My heart aches to see him in that bed.  He’s not supposed to be in here.  It’s not supposed to be like this.  My eyes start to tear up as I look at him.

“Hi,”  I say back to him as I reach his bed.

Now I am alone with him.  It’s the first time we are together without a doctor or nurse here.  Just the two us.  What do I say?  This is my first visit since he was brought here last week.

“Who are you?” he asked.

“I’m your daughter, Irene.  I came from Florida to see you.”

“Did you bring my hotwheel car and street matt with you?

“I did not Dad, I am sorry.”

His face turns quickly from happiness to sadness.  He begins to cry.  What do I do?  This is my father?  He is just like a child.  He has no idea who I am.  I get up quickly and walk out the room to look for the nurses station.  I find the nurse who was in his room when I arrived.

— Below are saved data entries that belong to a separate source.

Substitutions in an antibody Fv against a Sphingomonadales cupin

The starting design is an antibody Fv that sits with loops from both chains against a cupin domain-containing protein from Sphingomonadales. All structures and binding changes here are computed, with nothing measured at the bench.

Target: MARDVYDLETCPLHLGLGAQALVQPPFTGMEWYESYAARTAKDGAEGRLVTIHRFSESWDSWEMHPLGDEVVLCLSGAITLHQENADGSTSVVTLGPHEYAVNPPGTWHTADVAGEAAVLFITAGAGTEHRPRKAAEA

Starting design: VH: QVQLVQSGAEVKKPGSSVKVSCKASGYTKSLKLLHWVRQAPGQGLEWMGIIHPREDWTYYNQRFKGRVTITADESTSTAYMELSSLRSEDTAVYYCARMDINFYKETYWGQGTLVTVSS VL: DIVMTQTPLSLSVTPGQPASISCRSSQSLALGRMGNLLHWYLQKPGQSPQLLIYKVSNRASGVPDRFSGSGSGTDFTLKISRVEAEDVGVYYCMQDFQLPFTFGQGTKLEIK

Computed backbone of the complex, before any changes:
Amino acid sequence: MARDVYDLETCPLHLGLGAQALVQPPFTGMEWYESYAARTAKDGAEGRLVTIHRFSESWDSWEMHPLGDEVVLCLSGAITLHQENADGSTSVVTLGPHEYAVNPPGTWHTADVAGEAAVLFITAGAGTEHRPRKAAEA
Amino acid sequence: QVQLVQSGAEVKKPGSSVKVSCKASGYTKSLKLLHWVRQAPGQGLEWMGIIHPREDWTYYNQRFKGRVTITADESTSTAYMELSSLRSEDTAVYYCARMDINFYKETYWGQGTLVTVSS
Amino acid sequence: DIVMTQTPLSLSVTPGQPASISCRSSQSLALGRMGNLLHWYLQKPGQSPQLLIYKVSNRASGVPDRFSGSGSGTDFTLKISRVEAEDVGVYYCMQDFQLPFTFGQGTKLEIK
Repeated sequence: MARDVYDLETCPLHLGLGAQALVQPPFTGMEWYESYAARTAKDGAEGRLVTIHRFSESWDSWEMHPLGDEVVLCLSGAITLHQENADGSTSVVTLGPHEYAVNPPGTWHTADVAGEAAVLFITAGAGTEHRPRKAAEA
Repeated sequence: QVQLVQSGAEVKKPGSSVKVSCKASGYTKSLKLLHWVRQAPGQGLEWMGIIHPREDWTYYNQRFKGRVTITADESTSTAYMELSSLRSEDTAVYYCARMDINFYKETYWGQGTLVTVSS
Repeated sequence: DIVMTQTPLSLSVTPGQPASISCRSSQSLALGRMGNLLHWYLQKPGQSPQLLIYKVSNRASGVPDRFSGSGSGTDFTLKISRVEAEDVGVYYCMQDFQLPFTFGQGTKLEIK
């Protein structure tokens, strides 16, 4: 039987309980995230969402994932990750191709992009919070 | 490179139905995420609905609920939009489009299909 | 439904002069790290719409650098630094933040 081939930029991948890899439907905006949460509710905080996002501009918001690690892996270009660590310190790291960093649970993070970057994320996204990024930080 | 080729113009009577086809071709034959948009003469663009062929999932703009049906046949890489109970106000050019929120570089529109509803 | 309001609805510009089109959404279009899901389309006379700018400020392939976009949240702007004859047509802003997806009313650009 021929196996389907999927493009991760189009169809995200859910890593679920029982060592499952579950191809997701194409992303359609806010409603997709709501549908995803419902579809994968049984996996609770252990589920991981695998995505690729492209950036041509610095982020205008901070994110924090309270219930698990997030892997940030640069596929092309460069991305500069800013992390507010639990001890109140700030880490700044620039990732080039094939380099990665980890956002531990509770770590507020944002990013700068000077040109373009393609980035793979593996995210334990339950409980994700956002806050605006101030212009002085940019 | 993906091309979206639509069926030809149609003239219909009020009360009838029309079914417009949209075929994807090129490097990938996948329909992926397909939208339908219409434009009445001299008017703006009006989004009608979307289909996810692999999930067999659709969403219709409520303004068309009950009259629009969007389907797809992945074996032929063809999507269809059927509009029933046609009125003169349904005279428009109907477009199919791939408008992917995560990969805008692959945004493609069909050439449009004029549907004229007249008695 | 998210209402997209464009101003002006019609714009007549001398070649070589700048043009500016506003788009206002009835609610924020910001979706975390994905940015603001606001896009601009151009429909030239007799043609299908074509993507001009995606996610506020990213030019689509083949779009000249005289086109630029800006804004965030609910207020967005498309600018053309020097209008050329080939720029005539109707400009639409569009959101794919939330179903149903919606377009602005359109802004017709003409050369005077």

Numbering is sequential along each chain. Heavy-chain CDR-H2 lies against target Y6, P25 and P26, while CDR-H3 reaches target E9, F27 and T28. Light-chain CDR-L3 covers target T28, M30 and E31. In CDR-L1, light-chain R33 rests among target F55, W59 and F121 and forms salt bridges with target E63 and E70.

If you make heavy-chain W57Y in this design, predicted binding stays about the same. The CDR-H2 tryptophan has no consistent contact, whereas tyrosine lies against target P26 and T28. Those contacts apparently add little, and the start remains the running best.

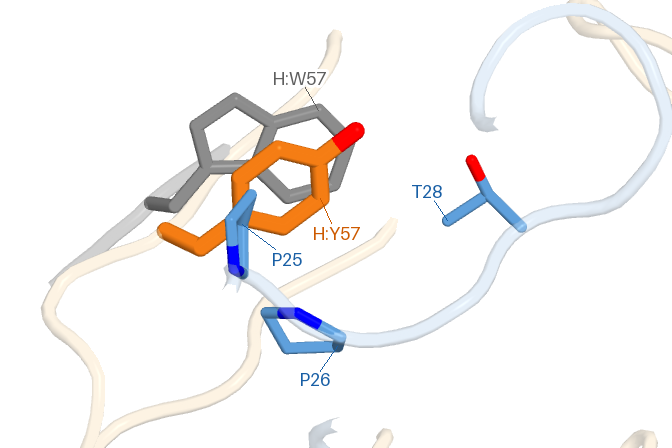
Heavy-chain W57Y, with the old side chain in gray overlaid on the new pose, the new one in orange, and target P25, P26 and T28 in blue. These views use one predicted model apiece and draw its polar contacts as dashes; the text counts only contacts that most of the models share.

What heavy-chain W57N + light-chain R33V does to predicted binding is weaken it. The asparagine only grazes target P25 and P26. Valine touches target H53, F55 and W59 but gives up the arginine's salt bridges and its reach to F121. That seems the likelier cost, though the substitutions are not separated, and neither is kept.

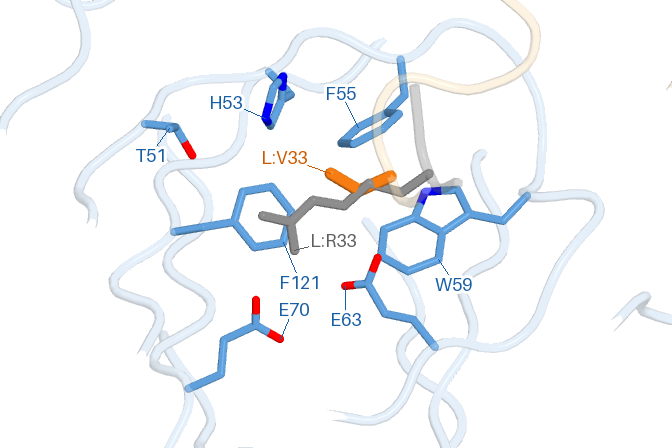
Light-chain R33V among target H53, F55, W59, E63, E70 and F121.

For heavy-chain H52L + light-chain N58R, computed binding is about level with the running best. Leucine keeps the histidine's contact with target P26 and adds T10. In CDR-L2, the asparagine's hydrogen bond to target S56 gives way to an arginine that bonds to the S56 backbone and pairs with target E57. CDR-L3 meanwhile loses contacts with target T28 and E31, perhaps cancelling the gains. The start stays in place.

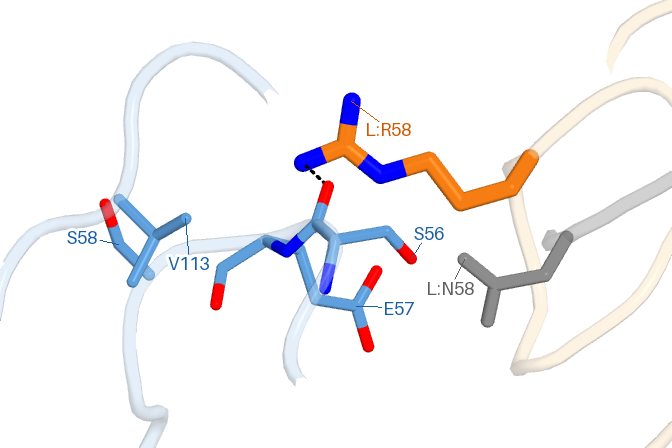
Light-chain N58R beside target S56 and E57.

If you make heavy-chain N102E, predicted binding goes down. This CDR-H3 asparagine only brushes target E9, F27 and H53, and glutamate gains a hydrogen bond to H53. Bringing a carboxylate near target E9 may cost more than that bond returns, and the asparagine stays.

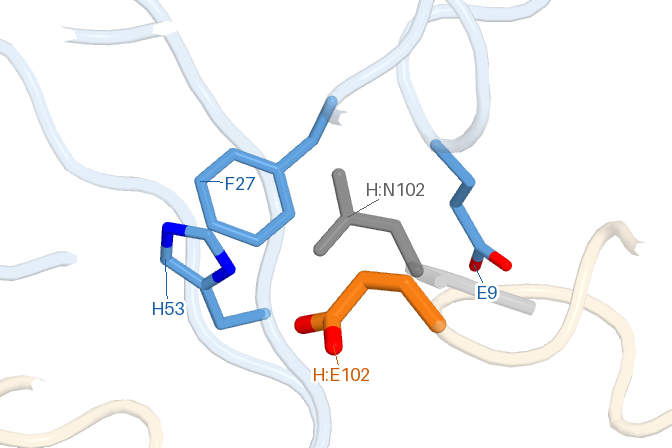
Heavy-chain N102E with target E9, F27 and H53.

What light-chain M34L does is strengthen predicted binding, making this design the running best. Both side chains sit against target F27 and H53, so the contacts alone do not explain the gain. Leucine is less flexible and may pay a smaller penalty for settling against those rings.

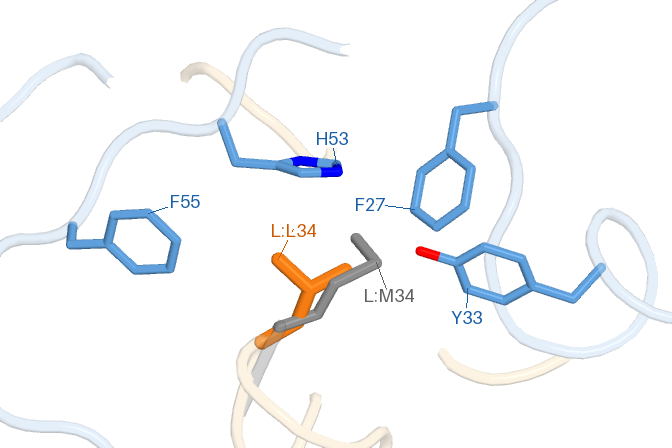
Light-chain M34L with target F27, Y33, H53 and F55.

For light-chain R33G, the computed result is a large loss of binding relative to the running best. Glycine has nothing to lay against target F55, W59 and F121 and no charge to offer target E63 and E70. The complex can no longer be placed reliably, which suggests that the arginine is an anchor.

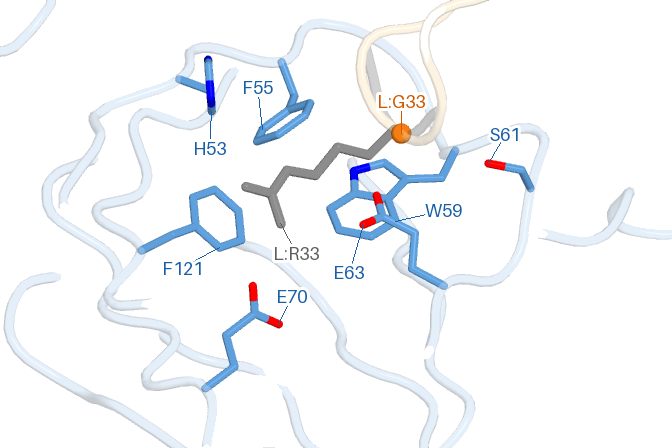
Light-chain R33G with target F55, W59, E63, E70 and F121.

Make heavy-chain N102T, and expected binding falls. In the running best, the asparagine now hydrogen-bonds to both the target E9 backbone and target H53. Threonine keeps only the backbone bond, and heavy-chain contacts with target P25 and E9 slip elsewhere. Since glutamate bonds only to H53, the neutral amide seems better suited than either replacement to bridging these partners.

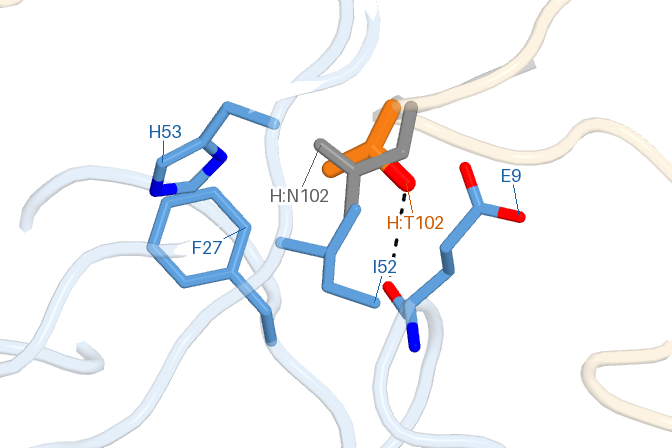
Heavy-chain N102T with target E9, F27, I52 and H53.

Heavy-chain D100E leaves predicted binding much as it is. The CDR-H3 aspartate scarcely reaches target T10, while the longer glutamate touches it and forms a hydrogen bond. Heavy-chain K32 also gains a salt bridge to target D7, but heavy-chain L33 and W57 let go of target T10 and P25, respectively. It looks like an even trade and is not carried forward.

“He’s crying,” I say to her.

“Oh Mrs. Bellamy, he will be fine.”

“Fine.  You call that fine?”

“Mrs. Bellamy, your father is in stage six of Alzheimer’s,”  she explains.  “I know it’s hard, but he is still your father.  This is normal behavior for someone at his stage of the disease.  He will be well taken care of here.”

My father, leader of men.  Well respected in the community.  Church going.  Great family man.  Now asking me for a hot wheels car.

I collect myself and head back into his room.  He barely even looks my way and says nothing.  I can’t bear to look at him in this condition.

“Goodbye Dad, I must go now.  I’m sorry, so very sorry.”

“It’s ok Irene, I understand.”

My heart pounds in my chest.  Is that him?  Tears of guilt are now flowing down my cheeks.  He knows me.  He knows I am here. 

He looks over at me and with a big grin says, “You are beautiful!  Who are you?

I kiss his forehead again.  “Dad, I am beautiful because of you.  It doesn’t matter who I am.  Just know that I love you.  Goodbye.”

“Goodbye Irene.”

As I exit the facility towards my car I still hear the mockingbird singing.  He mimics the songs of others birds.  Songs that are not his.  Yet, he is still sings so beautifully.  Does he even have his own song?  Even if he doesn’t, he still is a mockingbird.  I suppose my father is like that now.  He is singing different songs but none of them his.  But he is still my father.  I’ll never hear him sing his own song again.